Just when I thought that life was perfect, I came to the painful realization that life was not perfect after all. In 2009, I was at a point in my life where I had achieved everything that I had ever hoped for. I had two healthy and beautiful children, a loving husband, supportive parents, and had achieved my educational and professional goals. Everything was together in one package, until it all changed in a matter of seconds.
I was rushed to the hospital early in the morning on June 3, 2009, due to severe neck pain and numbness of my left arm. Within an hour, I became paralyzed from the neck down and was intubated. I was diagnosed with Acute Transverse Myelitis at C6-C7, and the cause was unknown. I ended up with a tracheostomy connected to a respirator and with a feeding tube to maintain my nutrition.
I received extensive rehabilitation for four months in an acute rehab hospital. I gradually progressed with slow return of movement of my extremities. After I made significant improvement, I was discharged home and continued my rehabilitation and recovery surrounded by my loving family in a familiar and comfortable environment. I went home with a tracheostomy and respirator support at night. I was able to walk slowly, but still with significant weakness of all my extremities.
At home, it was a difficult road to recovery. I was surrounded with memories
of things that I was able to do and faced with the reality that the perfect life that I thought I had was no longer there. Being at home with my three-year-old and five-year-old children, who didn’t understand what was going on, was very difficult to see. All they knew was that I was home again, they didn’t realize that I was no longer the same.

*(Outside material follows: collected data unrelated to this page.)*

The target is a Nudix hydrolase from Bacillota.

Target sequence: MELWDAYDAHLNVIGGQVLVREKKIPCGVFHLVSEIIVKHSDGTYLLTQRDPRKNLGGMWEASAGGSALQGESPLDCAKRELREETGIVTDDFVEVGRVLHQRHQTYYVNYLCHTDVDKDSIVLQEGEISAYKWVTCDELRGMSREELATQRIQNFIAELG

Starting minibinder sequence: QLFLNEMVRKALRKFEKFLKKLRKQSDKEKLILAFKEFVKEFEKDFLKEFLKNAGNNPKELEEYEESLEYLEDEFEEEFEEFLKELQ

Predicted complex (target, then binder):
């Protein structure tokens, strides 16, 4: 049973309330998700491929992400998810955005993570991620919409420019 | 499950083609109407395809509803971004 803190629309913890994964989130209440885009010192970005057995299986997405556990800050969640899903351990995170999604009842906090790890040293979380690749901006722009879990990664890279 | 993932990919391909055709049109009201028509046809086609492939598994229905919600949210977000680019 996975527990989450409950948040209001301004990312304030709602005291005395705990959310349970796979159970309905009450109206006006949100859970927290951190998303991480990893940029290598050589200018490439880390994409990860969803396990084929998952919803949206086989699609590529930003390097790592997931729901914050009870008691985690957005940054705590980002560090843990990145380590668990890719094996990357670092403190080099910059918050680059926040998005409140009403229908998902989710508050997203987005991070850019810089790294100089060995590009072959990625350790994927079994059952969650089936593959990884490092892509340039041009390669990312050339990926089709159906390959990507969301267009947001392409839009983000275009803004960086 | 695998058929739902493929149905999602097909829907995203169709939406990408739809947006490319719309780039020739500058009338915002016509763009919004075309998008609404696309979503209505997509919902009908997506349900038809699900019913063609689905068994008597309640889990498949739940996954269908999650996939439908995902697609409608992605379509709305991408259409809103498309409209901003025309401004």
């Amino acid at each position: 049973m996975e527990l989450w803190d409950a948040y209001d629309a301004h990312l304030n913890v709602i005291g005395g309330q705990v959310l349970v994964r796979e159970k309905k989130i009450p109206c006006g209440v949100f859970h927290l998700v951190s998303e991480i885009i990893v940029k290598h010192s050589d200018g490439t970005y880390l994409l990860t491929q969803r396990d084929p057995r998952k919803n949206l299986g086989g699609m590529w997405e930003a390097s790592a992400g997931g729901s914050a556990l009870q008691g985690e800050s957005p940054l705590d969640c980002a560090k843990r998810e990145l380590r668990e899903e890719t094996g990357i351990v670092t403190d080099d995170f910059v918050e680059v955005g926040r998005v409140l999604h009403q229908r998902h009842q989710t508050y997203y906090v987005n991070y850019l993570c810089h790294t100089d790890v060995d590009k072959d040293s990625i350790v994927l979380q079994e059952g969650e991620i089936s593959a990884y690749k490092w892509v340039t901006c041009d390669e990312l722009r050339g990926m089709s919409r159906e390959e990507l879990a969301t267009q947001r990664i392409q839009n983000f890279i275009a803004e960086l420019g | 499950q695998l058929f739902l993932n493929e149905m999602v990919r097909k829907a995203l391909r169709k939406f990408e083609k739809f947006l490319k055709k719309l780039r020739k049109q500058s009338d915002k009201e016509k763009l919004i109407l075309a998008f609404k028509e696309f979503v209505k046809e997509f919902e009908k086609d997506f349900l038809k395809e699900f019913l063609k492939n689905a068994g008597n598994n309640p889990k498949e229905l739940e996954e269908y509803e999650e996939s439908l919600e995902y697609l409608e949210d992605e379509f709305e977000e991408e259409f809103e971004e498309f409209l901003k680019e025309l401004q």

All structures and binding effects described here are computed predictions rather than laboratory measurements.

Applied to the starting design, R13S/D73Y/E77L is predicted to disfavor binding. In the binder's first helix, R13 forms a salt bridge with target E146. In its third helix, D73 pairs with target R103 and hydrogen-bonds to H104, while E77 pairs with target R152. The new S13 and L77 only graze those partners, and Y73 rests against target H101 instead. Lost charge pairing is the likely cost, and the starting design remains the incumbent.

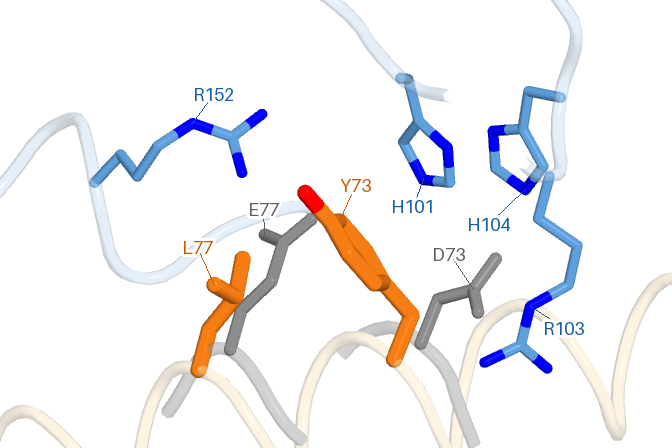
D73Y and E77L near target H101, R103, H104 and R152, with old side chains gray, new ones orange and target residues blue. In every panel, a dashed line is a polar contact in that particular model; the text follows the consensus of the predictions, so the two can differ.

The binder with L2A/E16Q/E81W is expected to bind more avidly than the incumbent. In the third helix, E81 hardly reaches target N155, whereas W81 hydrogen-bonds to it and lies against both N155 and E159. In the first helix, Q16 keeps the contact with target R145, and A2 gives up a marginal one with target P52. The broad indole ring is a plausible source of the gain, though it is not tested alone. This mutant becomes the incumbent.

My journey to recovery was not easy. It was a road with a lot of uncertainties and fear. With determination and strong faith, I was eventually weaned off from my tracheostomy tube and respirator. I was transitioned to use a BiPAP machine that assisted my breathing while sleeping.
Living with transverse myelitis is a life-awakening journey to a new me. Life-style modification is a must in order for me to function and meet the demands of being a wife, a mother, and a full-time Nursing Director. Living with fatigue, muscle weakness and pain are some of my daily struggles. I continue to require a BiPAP at night to assist my muscles for breathing.
Being at the lowest point of my life made me realize the impact of strong faith that contributed to my recovery. Having strong family support and friends who were around to support my family also gave me the reassurance that things will fall back into place. Life may not be perfect, but I am eternally grateful to have been given the chance to live life a second time around.